Aller Sorgen und Mühsal enthoben, haben die Menschen Zeit, sich mit geistigen Fragen zu befassen. Auch in der astromentalen Welt haben sich die zwei Hauptkonfessionen erhalten: das Christentum und das Judentum. Freilich sind es keine gelebten Religionen, die dem Leser vor Augen kommen, sondern ein intellektuelles Debattenspektakel, das als Unterhaltungsprogramm an den Himmel projiziert wird. Anders als Huxley oder Orwell zeichnet Werfel in seiner Zukunftsvision keine düstere Dystopie, nicht wenige der höchsten Errungenschaften jener fernen Welt schätzt er als durchaus wertvoll ein. Um so dringlicher ist es ihm, darauf hinzuweisen, wie irreführend die Versuchung ist, sich ganz in den Dienst des Fortschrittsdenkens zu stellen.

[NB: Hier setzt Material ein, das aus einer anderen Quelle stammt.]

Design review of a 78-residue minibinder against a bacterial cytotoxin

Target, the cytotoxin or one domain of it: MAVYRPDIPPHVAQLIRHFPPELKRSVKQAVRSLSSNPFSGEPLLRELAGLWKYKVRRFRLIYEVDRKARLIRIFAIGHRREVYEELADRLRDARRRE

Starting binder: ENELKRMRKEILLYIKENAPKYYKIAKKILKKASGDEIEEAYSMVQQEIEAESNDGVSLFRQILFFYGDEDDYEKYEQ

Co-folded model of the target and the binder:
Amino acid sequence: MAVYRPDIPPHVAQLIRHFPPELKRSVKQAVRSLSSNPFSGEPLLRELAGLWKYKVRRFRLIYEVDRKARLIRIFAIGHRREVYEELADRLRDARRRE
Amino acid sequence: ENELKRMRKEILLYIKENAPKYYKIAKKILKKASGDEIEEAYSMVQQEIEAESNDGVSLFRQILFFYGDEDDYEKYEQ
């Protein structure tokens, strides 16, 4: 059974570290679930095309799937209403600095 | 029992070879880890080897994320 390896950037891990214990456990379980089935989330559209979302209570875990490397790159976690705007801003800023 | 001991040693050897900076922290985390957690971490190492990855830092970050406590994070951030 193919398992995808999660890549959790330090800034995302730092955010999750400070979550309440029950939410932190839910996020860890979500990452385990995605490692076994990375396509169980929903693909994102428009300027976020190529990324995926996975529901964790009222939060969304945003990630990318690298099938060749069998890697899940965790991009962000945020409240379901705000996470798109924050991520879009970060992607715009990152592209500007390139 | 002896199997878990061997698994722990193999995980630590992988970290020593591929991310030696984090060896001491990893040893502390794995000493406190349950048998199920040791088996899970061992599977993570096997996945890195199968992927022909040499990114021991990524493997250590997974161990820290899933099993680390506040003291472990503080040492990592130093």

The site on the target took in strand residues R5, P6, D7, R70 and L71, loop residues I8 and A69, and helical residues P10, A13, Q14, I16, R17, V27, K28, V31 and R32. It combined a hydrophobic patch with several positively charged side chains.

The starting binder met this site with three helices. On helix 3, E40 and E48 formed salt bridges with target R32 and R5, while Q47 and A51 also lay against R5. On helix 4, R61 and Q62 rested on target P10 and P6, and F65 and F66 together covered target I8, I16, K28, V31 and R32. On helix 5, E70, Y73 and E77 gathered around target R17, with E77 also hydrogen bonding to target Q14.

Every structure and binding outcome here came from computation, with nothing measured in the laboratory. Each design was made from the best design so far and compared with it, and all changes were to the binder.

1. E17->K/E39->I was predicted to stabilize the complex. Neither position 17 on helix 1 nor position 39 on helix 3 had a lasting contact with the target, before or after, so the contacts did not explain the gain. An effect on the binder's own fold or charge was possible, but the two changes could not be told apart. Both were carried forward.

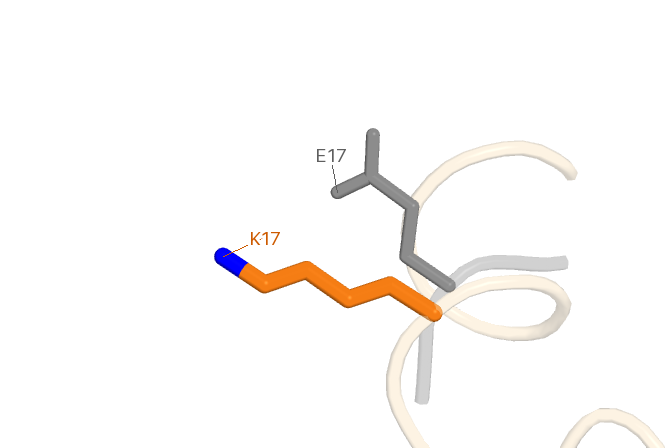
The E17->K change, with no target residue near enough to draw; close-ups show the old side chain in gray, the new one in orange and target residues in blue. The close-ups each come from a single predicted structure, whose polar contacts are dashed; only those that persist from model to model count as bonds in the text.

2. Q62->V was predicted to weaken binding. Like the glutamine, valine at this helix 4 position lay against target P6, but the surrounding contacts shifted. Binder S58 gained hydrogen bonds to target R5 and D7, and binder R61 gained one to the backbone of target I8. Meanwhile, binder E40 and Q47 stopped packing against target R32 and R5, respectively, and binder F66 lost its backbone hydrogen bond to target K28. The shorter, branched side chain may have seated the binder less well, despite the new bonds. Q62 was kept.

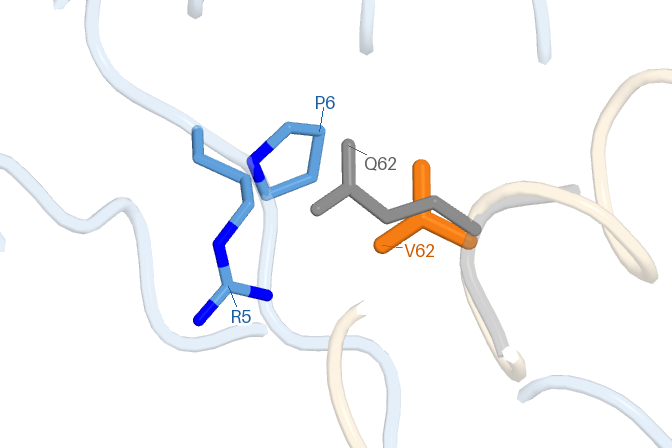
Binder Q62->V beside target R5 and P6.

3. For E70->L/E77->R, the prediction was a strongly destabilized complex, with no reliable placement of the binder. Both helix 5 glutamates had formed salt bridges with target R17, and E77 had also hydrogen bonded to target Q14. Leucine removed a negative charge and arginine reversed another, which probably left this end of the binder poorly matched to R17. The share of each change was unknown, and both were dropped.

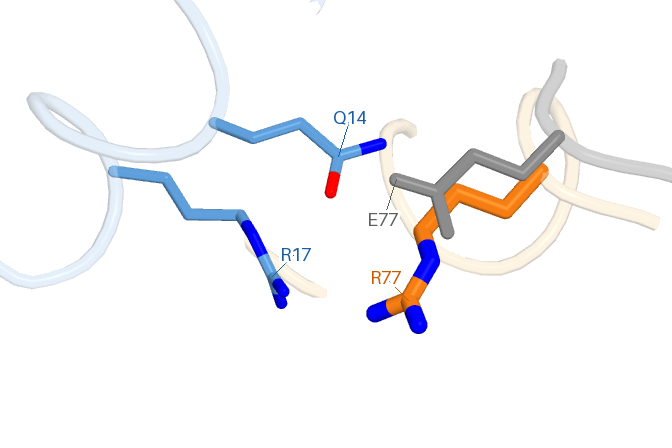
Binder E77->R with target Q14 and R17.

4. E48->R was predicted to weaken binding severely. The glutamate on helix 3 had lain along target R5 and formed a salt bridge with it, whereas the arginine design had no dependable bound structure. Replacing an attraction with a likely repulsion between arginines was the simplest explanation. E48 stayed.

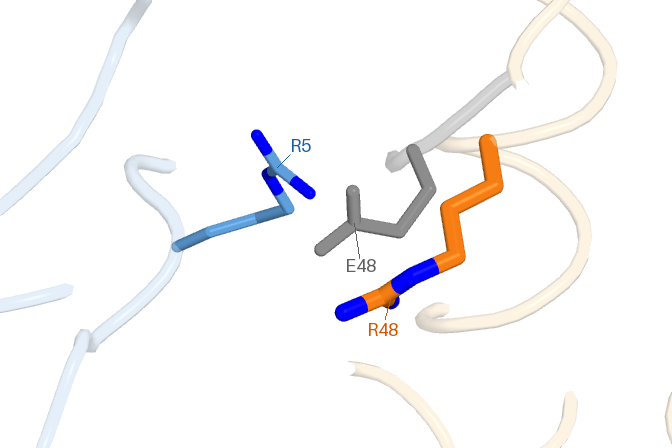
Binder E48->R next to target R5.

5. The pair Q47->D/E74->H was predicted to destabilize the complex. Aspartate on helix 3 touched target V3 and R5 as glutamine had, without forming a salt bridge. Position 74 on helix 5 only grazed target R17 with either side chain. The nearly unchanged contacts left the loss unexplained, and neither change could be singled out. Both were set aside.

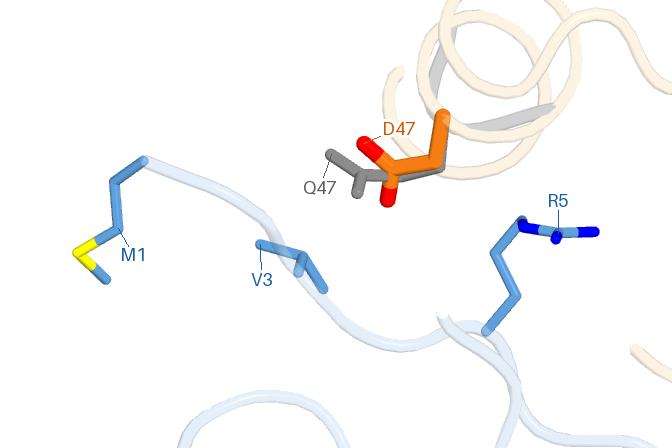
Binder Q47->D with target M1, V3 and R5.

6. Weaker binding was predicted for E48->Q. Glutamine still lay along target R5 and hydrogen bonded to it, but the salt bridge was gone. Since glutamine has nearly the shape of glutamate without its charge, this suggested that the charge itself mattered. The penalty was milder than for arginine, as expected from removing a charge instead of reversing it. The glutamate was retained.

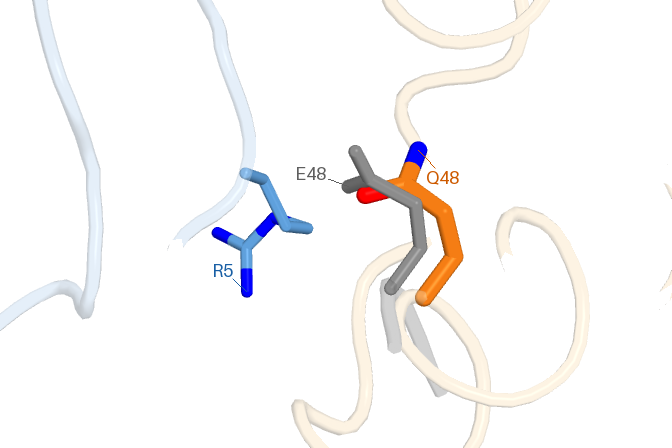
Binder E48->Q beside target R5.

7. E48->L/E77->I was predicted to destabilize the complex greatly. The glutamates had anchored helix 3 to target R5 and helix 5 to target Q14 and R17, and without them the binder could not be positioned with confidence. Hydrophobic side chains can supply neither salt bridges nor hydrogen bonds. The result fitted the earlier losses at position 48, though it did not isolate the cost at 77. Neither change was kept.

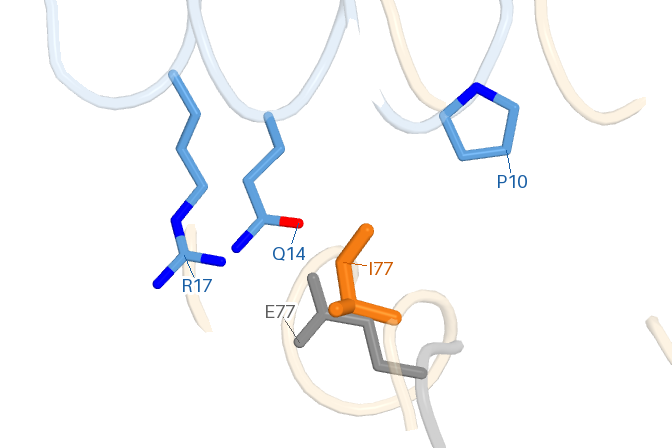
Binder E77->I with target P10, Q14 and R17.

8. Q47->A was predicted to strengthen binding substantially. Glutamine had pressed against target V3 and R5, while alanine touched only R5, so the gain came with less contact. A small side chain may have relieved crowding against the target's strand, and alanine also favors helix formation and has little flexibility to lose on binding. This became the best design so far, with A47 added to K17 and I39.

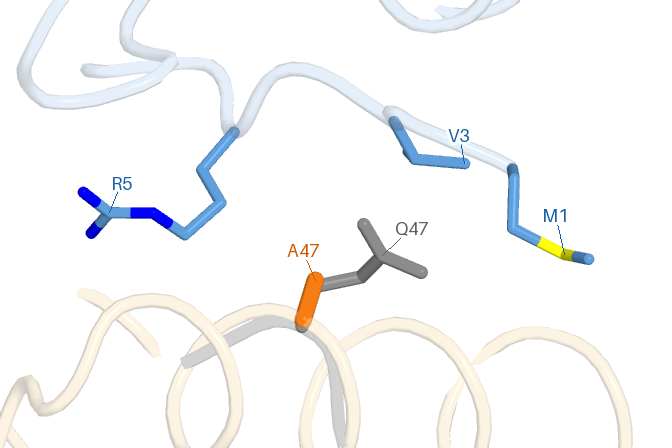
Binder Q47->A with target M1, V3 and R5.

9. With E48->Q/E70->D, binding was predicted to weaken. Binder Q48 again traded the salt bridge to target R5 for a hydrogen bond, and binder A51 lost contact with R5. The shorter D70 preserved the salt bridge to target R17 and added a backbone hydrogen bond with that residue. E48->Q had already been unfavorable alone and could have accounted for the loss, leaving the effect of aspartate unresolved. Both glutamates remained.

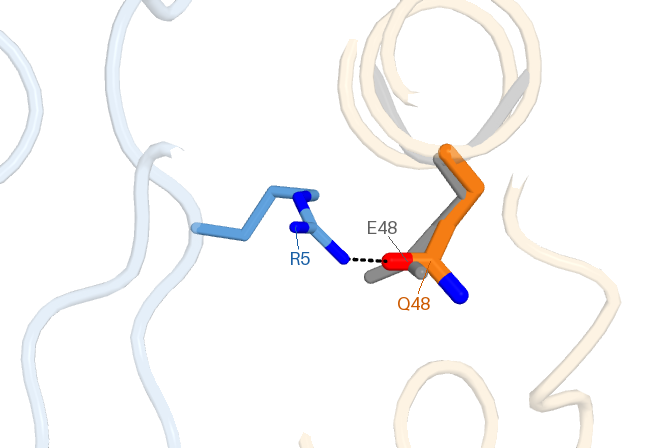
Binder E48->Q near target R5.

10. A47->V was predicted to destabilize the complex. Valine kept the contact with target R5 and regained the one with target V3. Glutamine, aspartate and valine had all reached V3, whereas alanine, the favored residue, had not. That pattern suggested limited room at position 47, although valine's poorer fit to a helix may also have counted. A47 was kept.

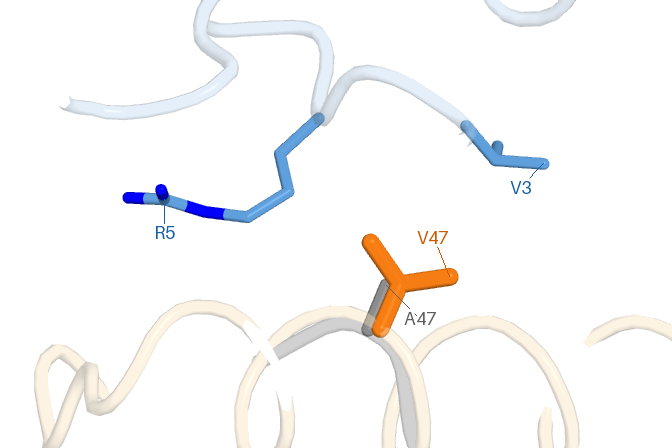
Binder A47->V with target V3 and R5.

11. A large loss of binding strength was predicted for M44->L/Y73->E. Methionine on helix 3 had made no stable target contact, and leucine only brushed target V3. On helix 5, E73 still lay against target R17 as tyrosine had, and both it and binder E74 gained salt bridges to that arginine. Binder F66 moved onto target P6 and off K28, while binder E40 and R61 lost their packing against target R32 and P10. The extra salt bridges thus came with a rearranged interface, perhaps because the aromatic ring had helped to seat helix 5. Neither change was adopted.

Stern der Ungeborenen ist eine Zusammenfassung all dessen, was Werfel jemals in seinem Leben gedacht hat – es ist die philosophische, poetische und parodistische Bestandsaufnahme seiner Seelentätigkeit. Dem Buch war kein großer Erfolg beschieden, sicherlich aufgrund seiner überwältigenden Komplexität und ausufernden Assoziationsfülle. Wer davor nicht zurückschreckt, findet in diesem Roman einen Schatz an stets überraschenden Pointen, die direkt an uns Heutige adressiert zu sein scheinen:
»Und Sie haben sich doch nur aus Feigheit vor dem Ende am Humus vorbeigewunden. Nur aus memmenhafter Feigheit, die sich lieber irgendwo unter der Erde ausstinkt, als das Ende mannhaft zu wählen und bis zum letzten Herzschlag zu bestimmen.«
»Das ist wahr, Animator, in jedem Wort. Ich lebe zu gern, selbst wenn mein Leben dubios ist wie jetzt. Ich habe keine Lust, meinen Tod freiwillig zu wählen und zu beherrschen, wenn diese Beherrschung auch ein unermeßlicher Fortschritt sein mag, wie viele glauben … Es ist ganz hübsch, als Marguerite zu enden, weiß und reinlich. Der Weg dahin aber ist mir zu riskant, wenn ich an die Kataboliten denke. Der Tod steht hinter mir! Ich habe keine Angst vor ihm, ich am wenigsten, da ich ihn bereits kennengelernt habe. Ich will aber nicht, daß er vor mir stehe …«
»Feigheit und zu wenig moralischer Reinlichkeitssinn, nichts anderes.«
Franz Werfel war ein sprudelnder Quell an Einfallsreichtum, vielseitig in jeglichem Sinne, ein echter Allrounder. Am Ende fuhr er eine bombastische Ernte ein: Rund 700 Gedichte ließ er nach kurzem Leben zurück, zehn Romane, zahlreiche Erzählungen, dreizehn Dramen, mehrere Opernlibretti, ungezählt seine Essays und theoretischen Schriften. »Denn die Welt kann nur leben im Namen des Wunders« war das lebenslange Credo dieses gänzlich uneitlen Menschen. Es ging etwas Warmes und Liebes von ihm aus, erinnerten sich Freunde, »Güte« habe er besessen und die »Fähigkeit zur Freundschaft«. Der Dichter mit dem leidenschaftlichsten Herzen – er erliegt 1945 ausgerechnet einem Herzleiden.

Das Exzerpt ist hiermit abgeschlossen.